A manager, chaplain and attorney
Another category of religious-exemption requests involves objections to vaccines in general, Palladino said, a belief that one’s body is a temple to God. When raised in connection with the COVID-19 vaccine, such an objection can be problematic if the person seeking an exemption previously has been vaccinated against the flu or received some other vaccine.
“A case like that would require some further discussion,” Palladino said. “Some people have had changes in their beliefs over COVID, too. ... That’s why at a minimum we need a manager, a chaplain and an attorney on the committee to determine whether something is really a religious belief."
“Some people believe that a vaccine is a governmental control," he said. "That’s a legitimate belief, and it could be religious if it’s a sincere belief.”
A third category of requests, a kind of catchall, includes requests that cite interpretations of scripture and certain religious traditions that uniformly object to vaccines, Palladino said. In such instances, the committee must determine whether the request involves a religious or ultimate belief, as opposed to a political position or personal preference.
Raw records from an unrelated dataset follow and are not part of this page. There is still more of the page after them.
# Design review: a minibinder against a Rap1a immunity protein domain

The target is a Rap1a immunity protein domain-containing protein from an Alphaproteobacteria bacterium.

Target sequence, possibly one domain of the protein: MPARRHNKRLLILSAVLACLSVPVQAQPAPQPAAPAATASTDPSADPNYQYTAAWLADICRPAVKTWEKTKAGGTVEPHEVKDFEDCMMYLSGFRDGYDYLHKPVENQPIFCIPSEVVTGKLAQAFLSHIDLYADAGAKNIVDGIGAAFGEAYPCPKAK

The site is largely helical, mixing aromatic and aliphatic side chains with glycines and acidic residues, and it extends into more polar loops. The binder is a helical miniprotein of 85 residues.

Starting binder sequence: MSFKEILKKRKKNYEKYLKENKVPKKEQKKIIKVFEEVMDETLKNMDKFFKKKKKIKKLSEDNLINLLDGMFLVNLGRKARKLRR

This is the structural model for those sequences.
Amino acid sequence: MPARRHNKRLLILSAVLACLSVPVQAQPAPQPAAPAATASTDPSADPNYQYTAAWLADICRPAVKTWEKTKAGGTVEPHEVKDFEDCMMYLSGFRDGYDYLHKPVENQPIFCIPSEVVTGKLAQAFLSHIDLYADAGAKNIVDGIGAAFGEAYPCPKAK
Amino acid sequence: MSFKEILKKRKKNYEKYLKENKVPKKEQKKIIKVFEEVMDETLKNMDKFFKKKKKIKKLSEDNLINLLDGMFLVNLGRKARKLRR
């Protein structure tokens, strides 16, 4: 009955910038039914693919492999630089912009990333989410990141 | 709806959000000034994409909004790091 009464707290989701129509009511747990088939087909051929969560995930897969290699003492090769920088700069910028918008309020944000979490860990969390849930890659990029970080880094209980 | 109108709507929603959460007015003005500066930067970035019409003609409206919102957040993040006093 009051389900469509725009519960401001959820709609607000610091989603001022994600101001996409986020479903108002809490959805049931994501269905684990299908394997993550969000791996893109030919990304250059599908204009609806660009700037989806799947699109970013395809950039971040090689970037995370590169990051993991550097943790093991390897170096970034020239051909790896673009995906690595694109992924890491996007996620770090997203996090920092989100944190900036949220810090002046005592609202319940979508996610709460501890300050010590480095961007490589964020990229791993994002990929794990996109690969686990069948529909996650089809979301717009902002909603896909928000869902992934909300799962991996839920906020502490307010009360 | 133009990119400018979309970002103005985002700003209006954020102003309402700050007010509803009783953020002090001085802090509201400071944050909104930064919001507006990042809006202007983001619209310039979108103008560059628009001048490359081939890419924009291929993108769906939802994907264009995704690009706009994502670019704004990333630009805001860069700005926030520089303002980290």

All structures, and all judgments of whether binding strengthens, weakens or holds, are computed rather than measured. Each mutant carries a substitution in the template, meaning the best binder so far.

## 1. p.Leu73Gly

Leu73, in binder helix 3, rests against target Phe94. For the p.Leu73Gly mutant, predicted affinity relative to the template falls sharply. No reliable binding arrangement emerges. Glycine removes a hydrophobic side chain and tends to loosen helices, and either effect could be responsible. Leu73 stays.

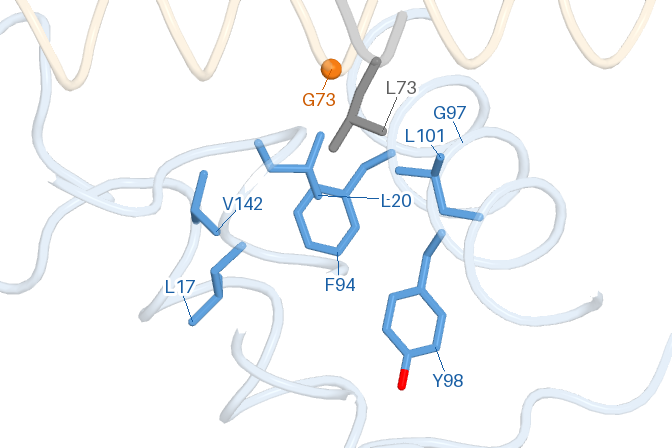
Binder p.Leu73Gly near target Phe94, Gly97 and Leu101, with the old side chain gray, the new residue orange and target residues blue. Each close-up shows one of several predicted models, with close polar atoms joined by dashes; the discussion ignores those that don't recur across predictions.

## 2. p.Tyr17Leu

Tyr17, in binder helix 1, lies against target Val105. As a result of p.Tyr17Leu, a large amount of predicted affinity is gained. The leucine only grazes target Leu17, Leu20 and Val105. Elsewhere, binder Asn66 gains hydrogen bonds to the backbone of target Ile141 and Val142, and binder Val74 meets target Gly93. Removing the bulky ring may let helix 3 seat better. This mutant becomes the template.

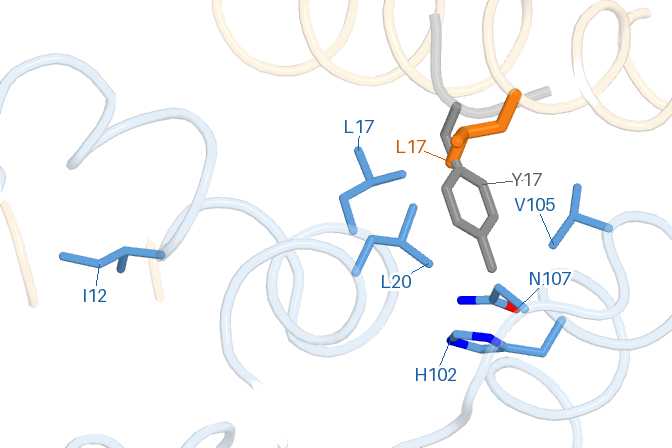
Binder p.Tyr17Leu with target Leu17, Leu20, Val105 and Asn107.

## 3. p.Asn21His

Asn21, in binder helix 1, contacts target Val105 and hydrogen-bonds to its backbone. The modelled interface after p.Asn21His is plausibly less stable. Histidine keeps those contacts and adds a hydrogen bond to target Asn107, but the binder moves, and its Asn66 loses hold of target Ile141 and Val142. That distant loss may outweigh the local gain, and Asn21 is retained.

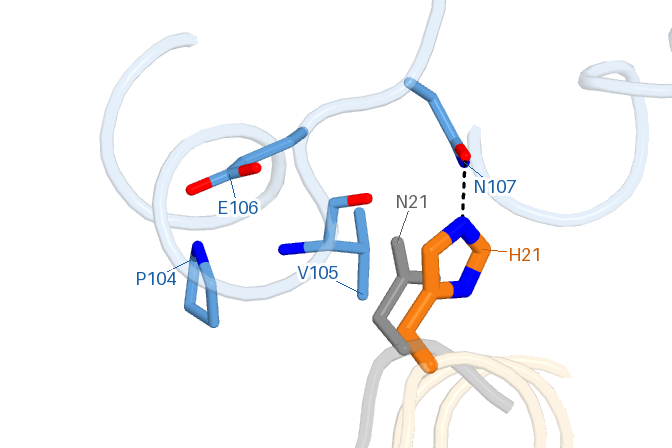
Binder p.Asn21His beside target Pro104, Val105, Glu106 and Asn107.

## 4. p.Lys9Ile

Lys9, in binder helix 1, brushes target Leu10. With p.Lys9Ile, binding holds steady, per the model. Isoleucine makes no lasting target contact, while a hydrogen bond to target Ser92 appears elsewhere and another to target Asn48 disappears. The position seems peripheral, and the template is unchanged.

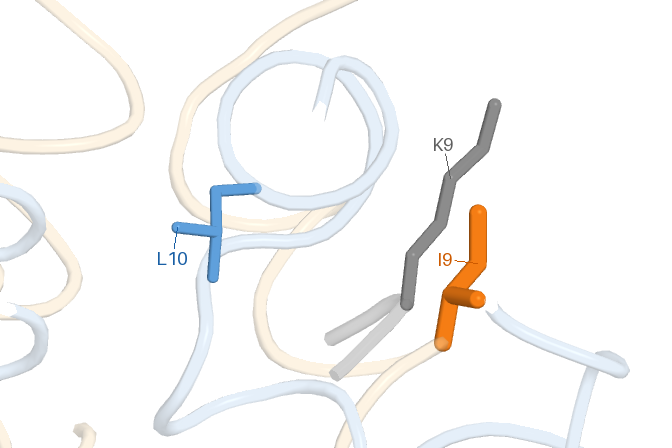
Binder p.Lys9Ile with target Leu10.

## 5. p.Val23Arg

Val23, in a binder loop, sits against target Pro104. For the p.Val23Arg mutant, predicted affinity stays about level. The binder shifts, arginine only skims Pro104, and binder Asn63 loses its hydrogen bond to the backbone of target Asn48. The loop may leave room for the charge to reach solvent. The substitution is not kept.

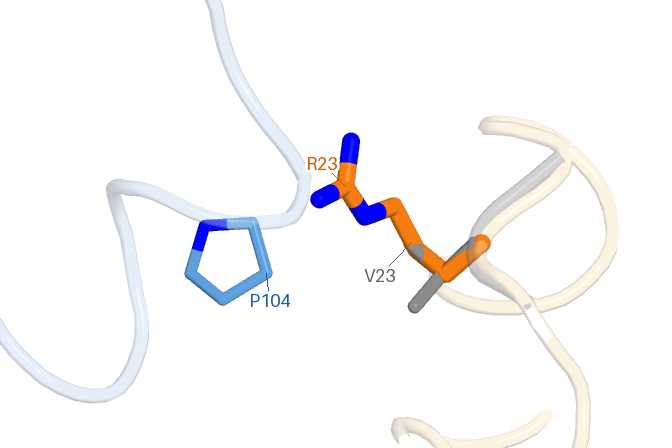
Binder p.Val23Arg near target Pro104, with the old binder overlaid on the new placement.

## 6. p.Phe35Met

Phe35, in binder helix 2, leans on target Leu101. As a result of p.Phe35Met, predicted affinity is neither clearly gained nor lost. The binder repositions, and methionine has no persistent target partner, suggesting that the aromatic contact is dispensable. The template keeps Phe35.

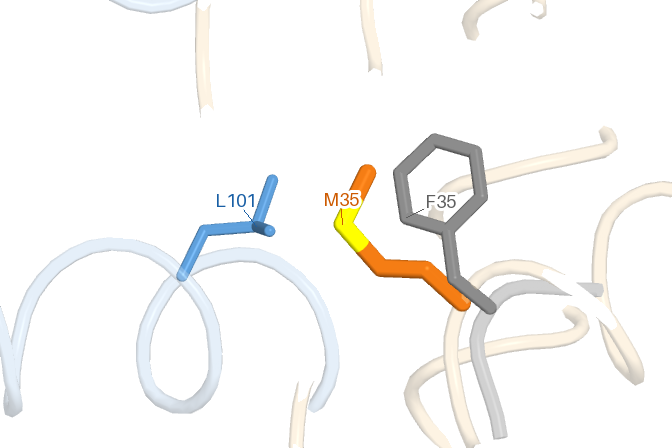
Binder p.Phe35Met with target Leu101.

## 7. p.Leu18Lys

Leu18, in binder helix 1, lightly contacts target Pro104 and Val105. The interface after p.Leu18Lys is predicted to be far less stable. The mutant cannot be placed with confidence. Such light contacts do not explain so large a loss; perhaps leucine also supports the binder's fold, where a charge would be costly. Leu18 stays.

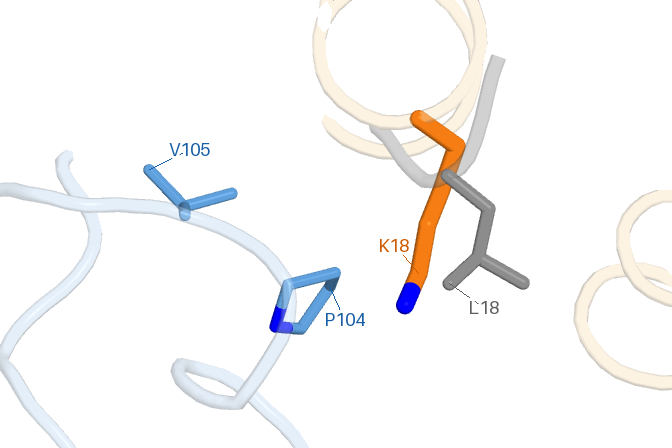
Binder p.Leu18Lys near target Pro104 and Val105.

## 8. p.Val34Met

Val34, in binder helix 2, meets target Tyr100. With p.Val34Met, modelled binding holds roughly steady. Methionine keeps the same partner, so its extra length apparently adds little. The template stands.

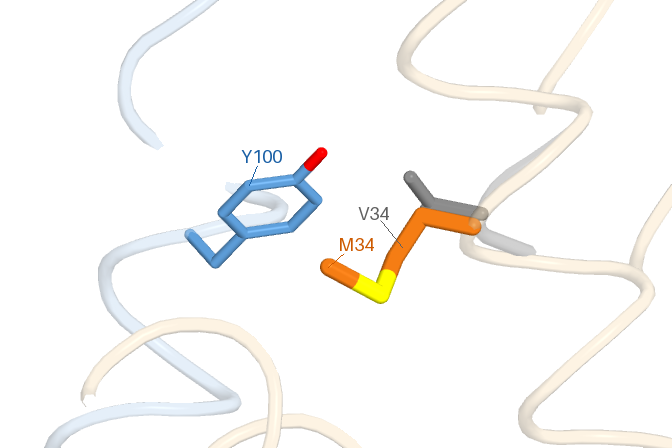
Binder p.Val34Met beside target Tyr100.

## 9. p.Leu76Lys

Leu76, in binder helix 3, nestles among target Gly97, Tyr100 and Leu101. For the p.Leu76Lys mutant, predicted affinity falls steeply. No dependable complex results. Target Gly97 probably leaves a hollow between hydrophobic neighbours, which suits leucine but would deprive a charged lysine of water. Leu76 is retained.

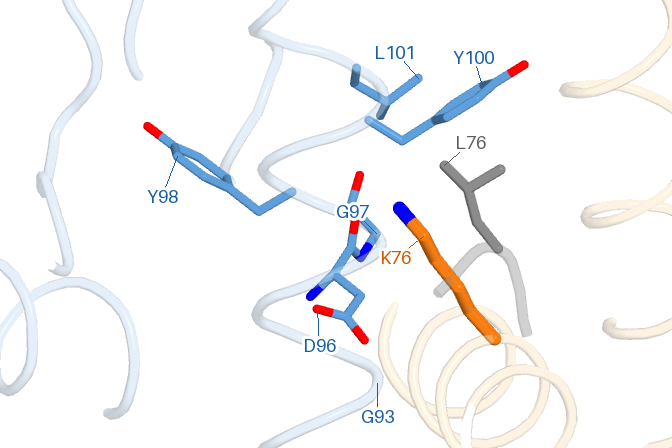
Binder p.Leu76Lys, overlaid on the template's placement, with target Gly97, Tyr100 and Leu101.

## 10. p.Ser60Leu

“‘I don’t like vaccines’ is not a sufficient reason,” he said.
Regarding religious exemptions, Gignac, the diocesan spokesman, wrote: "A Catholic whose conscience is properly informed on the subject and with prayerful reflection can arrive at a personal decision to refrain from receiving the vaccine. As such, their request is really an affirmation of the person's own conscientious objection, informed by their personal faith and personal circumstances. Since no person can speak for or judge the conscience of another person, only the person who arrived at such a decision can write a letter affirming their conclusion."
Palladino said he's been pleasantly surprised by the extent to which people's religious beliefs are important to them, as evidenced by their willingness to share private matters and deeply held beliefs with committee members.
"With all the difficulties many of them have faced," he said, "to see how much growth has occurred during the terrible devastation of the pandemic is impressive."